Sa dernière prime, avant qu'il ne claque la porte, s'élève à 500 000 livres. Une compensation courante pour des horaires de travail inhumains et la pression permanente de devoir toujours réaliser plus de profit. Beaucoup ont eu leur part de gâteau dans la City : les courtiers, les investisseurs et aussi les politiques, car la City dégage à elle seule 14% du PIB de l’Angleterre. Pendant douze ans, Geraint était lui aussi accroc aux grands flux financiers.
Et pourtant, il a décroché et pour de bon. Quelques mois après avoir tourné le dos au monde de la finance, Geraint publie le roman « Cityboy » : l’histoire de l’analyste Steve Jones, qui entretient la bonne humeur de ses investisseurs à coups de drogues et de soirées. Dans la foulée, l’ex-analyste fournit la musique et la vidéo en annexe de son roman.

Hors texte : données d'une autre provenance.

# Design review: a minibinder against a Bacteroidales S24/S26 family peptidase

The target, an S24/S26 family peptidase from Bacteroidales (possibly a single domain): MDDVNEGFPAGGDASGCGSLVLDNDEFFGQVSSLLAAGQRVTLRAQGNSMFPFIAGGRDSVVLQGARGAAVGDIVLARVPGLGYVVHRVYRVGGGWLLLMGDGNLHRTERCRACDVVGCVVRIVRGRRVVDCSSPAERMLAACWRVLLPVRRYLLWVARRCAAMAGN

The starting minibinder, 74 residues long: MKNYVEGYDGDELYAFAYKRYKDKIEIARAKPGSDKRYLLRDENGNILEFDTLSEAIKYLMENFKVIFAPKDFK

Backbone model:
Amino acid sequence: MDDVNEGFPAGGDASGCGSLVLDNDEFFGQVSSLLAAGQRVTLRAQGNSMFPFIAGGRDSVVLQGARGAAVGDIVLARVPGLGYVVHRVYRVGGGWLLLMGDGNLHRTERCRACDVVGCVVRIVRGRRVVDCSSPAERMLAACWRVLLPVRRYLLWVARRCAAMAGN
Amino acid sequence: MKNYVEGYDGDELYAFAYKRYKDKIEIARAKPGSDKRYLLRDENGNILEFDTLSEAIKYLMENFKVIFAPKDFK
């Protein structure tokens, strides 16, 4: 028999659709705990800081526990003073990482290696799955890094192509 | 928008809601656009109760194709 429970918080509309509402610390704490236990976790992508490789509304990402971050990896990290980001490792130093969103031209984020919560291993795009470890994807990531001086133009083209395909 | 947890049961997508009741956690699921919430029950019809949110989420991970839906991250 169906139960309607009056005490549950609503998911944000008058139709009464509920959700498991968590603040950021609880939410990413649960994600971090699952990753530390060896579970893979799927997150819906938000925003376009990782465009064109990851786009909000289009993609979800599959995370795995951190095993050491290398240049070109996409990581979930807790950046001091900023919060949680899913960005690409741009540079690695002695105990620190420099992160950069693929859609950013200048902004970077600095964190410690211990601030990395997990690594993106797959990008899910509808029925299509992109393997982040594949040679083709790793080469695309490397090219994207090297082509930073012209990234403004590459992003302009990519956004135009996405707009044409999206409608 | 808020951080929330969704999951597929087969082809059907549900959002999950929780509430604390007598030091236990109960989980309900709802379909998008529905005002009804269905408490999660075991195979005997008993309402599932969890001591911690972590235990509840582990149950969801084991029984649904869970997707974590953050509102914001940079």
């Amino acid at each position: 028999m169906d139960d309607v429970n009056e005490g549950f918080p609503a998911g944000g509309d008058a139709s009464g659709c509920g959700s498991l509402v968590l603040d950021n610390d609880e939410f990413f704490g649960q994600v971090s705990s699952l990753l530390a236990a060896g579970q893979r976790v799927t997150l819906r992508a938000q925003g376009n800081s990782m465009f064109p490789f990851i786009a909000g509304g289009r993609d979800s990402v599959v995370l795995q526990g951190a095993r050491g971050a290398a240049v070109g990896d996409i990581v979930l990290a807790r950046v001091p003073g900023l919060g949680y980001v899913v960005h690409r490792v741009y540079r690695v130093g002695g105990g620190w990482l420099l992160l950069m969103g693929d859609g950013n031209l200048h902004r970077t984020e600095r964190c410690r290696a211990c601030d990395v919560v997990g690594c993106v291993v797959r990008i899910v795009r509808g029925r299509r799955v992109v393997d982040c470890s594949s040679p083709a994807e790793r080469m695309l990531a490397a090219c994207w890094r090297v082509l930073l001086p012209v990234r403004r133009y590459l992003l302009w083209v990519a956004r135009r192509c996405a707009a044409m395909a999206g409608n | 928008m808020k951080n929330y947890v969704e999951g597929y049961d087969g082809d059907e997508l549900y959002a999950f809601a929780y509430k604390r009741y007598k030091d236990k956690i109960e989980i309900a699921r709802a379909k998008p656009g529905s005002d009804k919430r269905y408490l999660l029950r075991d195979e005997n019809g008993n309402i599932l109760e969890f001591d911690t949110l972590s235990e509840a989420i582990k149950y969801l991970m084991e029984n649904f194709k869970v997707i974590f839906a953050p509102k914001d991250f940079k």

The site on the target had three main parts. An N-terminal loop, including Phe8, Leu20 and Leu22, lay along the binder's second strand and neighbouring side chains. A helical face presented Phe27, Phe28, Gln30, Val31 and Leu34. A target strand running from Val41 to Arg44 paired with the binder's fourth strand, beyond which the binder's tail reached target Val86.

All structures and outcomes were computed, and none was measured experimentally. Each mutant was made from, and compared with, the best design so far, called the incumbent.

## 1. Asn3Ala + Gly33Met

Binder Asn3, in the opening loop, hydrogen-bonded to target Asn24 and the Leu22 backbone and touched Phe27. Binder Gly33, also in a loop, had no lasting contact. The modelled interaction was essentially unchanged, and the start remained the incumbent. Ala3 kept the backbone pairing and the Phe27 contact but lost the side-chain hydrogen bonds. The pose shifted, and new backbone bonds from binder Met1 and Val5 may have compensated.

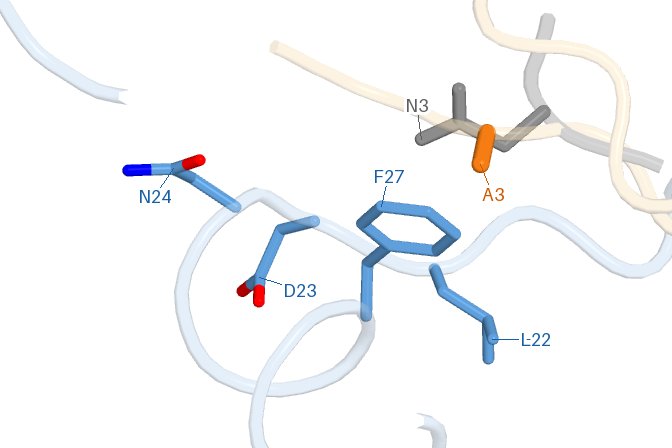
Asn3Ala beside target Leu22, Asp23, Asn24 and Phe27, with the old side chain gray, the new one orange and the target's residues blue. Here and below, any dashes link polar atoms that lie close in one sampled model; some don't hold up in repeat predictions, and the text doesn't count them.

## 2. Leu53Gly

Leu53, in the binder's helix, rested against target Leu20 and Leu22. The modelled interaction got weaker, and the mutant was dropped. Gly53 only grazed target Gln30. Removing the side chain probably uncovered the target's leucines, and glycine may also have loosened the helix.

Le livre s’est retrouvé en troisième position des meilleures ventes et les médias s’en sont emparé. La presse britannique a beau critiquer son revirement, Geraint n’en est pas moins résolu. A 36 ans, il fait toujours ce qu’il veut et renoue lentement mais sûrement avec son idéalisme d’antan. Il veut se repentir pendant 12 ans. Avec un matelas de 2,5 millions de livres et une maison dans l’ouest de Londres, il a de quoi rester serein, et a décidé de devenir redresseur de torts : il collecte des dons pour une école au Kenya et s’est attelé à la rédaction d’un livre sur la crise financière - Cityboy: 50 Ways to Survive the Crunch - illustré par la graphiste Sophie Lodge.